This short BBC video on why touch is so important to human animals made me cry. We make much of our “higher brain function”, but we really do need to remember that we are, in fact, animals, and we have physiological needs that we can’t avoid. One of those is that we crave touch. There’s a reason why one of the most effective treatments for premature babies is skin-to-skin kangaroo care, where babies snuggle, skin to skin, with their parents or carers. Touch is crucial to human health and development.

I am an intensely tactile person. Sometimes I have to regulate that a little, because not everyone has the same touch needs. In February I caught up with a friend I hadn’t seen for a few years, because he and his family have been living overseas. My life has changed radically in that time, as have my ways of greeting people. I unthinkingly went to kiss him on the cheek, forgetting how reserved he is, and was quite startled when he ducked.

It was a useful (if somewhat chastening) reminder that everyone has different needs when it comes to touch, and it can be tricky to navigate the balance when your needs don’t match those around you. It also highlights the fact that my experience of lockdown is not necessarily the same as anyone else’s.

I live with three people who are not nearly as tactile as I am. And a cat – nature’s way of emphasising our insignificance. Which is fine when I can get out and see people on a regular basis, collecting a regular feed of hugs, kisses, and even handshakes. A pat on the shoulder, a touch on the arm, a shoulder bump… there are so many ways to touch in a platonic but nourishing fashion.

When you deprive an animal of touch, the animals become literally sick, both in the mind – they develop a lot of anxiety – and also they live less, and become less healthy in the long term.” Touch researcher, via the BBC video linked above.

Here in Melbourne, many of us are becoming severely touch starved in lockdown. Living alone, living with people we’re not close to or don’t trust, or simply living with people whose touch needs don’t match our own, can all create an immense touch deficit that has all kinds of short and long term impacts.
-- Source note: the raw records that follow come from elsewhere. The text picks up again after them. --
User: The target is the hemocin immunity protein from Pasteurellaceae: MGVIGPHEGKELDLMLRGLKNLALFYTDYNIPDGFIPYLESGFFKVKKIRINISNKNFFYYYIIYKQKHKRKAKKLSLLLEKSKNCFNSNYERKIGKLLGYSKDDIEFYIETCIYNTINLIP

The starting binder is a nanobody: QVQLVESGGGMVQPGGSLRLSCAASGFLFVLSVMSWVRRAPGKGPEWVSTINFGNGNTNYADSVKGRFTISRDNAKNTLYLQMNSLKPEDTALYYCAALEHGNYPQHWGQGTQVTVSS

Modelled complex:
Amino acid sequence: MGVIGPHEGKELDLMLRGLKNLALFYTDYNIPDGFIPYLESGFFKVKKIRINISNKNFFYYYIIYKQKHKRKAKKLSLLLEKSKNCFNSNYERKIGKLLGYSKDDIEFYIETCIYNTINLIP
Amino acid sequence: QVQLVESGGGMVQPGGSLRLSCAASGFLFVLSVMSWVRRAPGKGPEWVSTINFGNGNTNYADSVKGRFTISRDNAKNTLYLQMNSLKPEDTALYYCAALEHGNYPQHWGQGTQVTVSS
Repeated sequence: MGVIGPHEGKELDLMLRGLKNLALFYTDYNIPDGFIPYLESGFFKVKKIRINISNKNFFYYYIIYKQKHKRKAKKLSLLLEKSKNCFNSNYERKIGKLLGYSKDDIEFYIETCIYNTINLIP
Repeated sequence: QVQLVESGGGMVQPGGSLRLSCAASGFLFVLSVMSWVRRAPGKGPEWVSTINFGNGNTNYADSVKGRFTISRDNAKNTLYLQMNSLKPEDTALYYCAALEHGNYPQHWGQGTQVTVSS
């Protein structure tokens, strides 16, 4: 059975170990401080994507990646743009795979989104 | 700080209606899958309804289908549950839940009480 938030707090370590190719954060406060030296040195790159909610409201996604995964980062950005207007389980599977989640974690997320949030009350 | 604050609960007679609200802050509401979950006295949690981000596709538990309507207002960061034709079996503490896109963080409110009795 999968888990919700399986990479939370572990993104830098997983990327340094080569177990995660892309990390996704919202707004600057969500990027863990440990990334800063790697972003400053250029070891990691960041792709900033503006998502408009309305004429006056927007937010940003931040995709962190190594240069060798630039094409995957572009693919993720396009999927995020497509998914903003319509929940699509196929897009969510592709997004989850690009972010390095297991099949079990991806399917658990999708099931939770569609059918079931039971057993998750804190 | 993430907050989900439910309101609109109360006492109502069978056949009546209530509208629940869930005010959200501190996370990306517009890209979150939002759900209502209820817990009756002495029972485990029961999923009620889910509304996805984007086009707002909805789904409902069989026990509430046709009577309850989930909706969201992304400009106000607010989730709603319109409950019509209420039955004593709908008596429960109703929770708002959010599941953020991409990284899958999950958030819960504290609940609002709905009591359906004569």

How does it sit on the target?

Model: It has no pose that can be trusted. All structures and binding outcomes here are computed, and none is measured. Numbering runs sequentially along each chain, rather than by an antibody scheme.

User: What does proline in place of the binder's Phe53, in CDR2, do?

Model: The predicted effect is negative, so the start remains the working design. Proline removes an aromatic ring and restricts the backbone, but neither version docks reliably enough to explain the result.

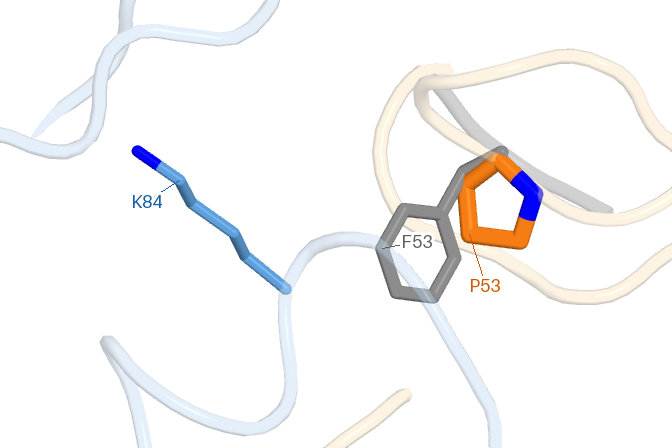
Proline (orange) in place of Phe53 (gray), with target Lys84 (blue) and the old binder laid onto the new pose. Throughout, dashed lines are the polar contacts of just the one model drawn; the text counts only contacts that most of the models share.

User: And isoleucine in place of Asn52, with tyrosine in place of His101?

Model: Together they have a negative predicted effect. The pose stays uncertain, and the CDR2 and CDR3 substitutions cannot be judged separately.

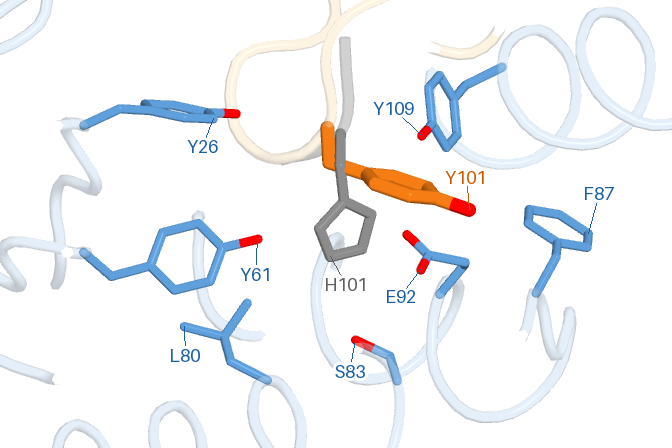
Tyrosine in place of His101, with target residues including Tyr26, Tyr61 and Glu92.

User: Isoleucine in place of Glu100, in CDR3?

It’s not like hunger, an instantly recognisable feeling. It can creep up on you. You might feel sad. Anxious. Tired. Irritable. Disconnected. Unmotivated. Sometimes you don’t even realise touch hunger is the problem until you receive some unexpected touch. A few weeks ago I was at the physio getting treatment for my hip, and even though he was wearing gloves, the sensation of being touched – though it was brutal, physio-beating-up-my-sore-muscles touch – nearly made me cry. And not from the pain.

I try to soothe myself by daydreaming of hug-filled reunions. Of greeting kisses. Of simply sitting close to my friends. Leaning on them. Holding them close. The yearning is overwhelming.

The big problem is, of course, that there’s not much we can do about it. This is something we have to live through. Curbing the spread of the virus is short term pain for long term gain, and it’s crucial to keeping us all safe. We’re not going to be able to go back to a tactile, hug-rich life until there’s a vaccine or at least an effective treatment for this microscopic home wrecker.

So it’s important to recognise that we all cope differently, we all suffer differently, and someone close to you might be struggling in ways you’re not. Think of touch as an essential nutrient that some of us consume at a higher rate than others. Even if your levels are fine, someone close to you may be literally starving from lack of touch.

Now, if you’ll excuse me, I’m off to beg the cat for some affection.

Covid is not old vs young

In a classic piece of deceptive argument, some people are arguing that the covid response of places that are successfully managing the disease, including NZ and, increasingly, Victoria, is disproportionate. That we are protecting a few old people who were about to die anyway, at the expense of the future of our young people.

This is a classic strategy because it asks you to make a clear choice. Do you want to save some near-death old people, or do you want our young people to have a future? That’s surely a no-brainer! Well, no brain is exactly what’s involved, as it turns out.

And there are several reasons why this is an argument with zero logic attached. Firstly covid does affect young people, and sometimes quite seriously. Many people who become infected with covid suffer severe damage that could, indeed, compromise their future dramatically. It’s difficult to put numbers on that whilst in mid-pandemic – we have no idea what happens to a covid19 patient one year on, because a year ago we didn’t even know this disease existed – but we know it’s a common outcome.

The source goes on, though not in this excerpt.